没一会,张护士从办公室出来了,我盯着她看,这女的也就27,8岁,外表看普普通通,妆画的浓,把丑遮了个七七八八。
我瞧她眼睛里,带着深深的戾气和冷漠,这护士的长相,让我想起了阴女子。
甚至阴女子比她还漂亮点。
不过太平间这种地方,的确是邪性到没边了,哈市有不少招太平间值班的,白班400一天,夜班1600,就这样都招不到人。
你就想,这工作是有多阴间吧。
能在太平间上班的,那都不是一般人,这位张护士,想必是在太平间待久了,见过太多生离死别,灵魂里本就不多的人性,也早被磨平了。
我知道有相当一部分医生护士,是善良敬业的。但在这个社会,的确有一些医护,是完全不把生命当回事的,我有个当医生的同学,他跟我说起手术室里的见闻,听的我毛骨悚然。
有抽着烟做手术的,有伤口缝合到一半,把病人丢在手术台上不管不问,自个玩手机的,有对着女患者自拍的。
某眼科医院,医生锤击患者的新闻,大家应该也看过了。
“张姐!”
一看到张护士,杨业屁颠颠地跑过去,递给她一张皱巴巴的一百块:“你的抽成,昨天忘记给了。

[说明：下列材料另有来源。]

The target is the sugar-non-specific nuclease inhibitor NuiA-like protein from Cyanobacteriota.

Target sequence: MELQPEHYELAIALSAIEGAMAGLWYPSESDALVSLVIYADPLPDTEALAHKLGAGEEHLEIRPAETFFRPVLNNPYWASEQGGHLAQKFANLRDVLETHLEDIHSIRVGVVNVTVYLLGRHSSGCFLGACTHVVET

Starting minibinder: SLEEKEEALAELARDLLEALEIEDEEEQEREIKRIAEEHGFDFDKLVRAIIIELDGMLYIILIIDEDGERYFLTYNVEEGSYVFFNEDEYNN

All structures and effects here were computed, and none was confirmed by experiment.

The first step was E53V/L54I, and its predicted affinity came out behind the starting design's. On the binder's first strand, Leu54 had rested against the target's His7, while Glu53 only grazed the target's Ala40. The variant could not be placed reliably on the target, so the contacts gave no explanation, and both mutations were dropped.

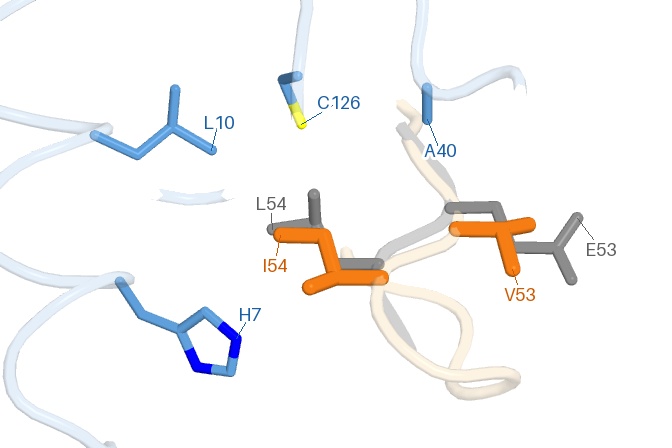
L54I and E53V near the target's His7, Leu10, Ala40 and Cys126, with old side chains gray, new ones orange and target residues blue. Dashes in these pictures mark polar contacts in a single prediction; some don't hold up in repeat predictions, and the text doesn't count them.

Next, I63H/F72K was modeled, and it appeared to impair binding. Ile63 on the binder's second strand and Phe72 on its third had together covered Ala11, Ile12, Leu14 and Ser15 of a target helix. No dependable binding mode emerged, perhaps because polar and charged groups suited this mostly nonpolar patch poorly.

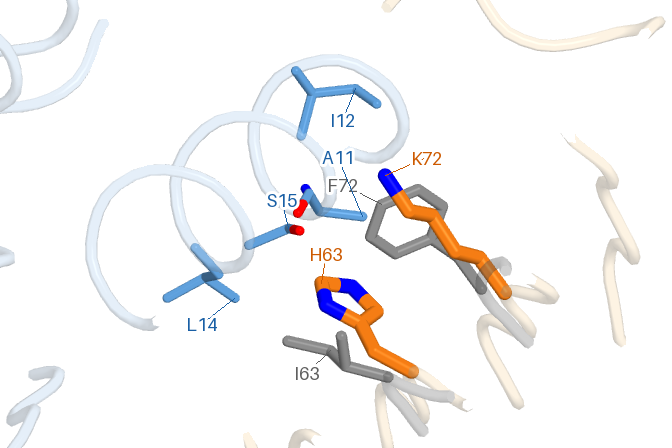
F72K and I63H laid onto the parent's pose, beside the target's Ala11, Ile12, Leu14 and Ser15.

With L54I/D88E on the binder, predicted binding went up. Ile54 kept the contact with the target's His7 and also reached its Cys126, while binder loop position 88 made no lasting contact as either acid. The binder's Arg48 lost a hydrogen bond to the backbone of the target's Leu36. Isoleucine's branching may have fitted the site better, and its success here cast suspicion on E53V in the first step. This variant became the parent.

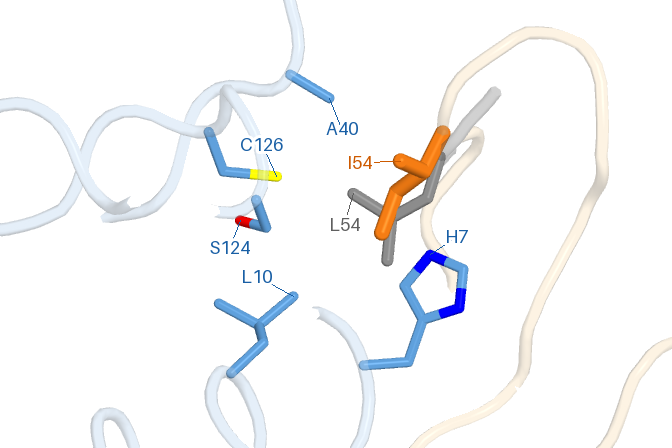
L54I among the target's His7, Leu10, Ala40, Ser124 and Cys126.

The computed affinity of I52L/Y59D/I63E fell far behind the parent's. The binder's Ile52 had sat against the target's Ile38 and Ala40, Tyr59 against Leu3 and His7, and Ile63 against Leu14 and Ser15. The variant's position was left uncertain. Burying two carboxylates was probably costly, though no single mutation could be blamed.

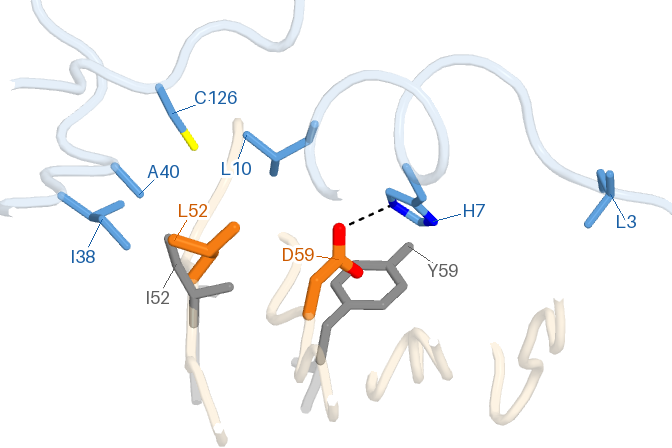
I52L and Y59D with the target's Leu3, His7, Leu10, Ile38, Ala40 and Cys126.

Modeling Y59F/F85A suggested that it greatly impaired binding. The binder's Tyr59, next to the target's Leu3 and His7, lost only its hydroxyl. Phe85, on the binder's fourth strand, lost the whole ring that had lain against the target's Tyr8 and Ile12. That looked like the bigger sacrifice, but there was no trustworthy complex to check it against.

”
张护士拿了钱,一脸厌恶地上下瞥着他,竟来了句:“这傻x真下头,长的跟个窝瓜似的,还每次就给这么点。”
杨业直接呆住了,没料到对方会突然骂他,他脸色胀红,张着嘴楞在那,半天回不出话来。
我相信很多人也有类似的经历,好端端的,突然被陌生人粗暴对待,因为反应不过来,或者胆小,当时没能做出反击,回去后生老大闷气。
何必呢?大家都是人,凭什么生这窝囊气啊?
我立刻走上前,大声冲张护士说出一句极其阴损的话。
这句话不带半点脏字,却脏到没边了,简单几个字,既问候了她和她家人,又预言了她即将来临的下一世。
张护士听完这句话,直接楞在当场,脸色红白交替,她显然是没反应过来,更没预料到有人敢这么骂她,不知该如何应对。
“你慢慢想,想出词了给我打电话。”
我一把从张护士手里反抢回一百块,冲她笑了笑,拉着杨业就走,进电梯了,才听到张护士尖利结巴的骂声。
我这人也是心善,站在电梯里,我冲张护士比划出高富贵的同款手势。
当场就给她送了终。
我俩出医院了,杨业一脸佩服地看着我:“李兄弟,你这骂人水平也太厉害了,刚才是真解气啊!”
我边走边道:“我就看不惯你被人欺负!这点臭钱,不赚也罢。”
“你跟这种人接触久了,她身上的倒霉气,会传染给你,你知道吗?回头我给你介绍个贵人,光明正大地赚钱,人家手上活多,正缺你这样的。”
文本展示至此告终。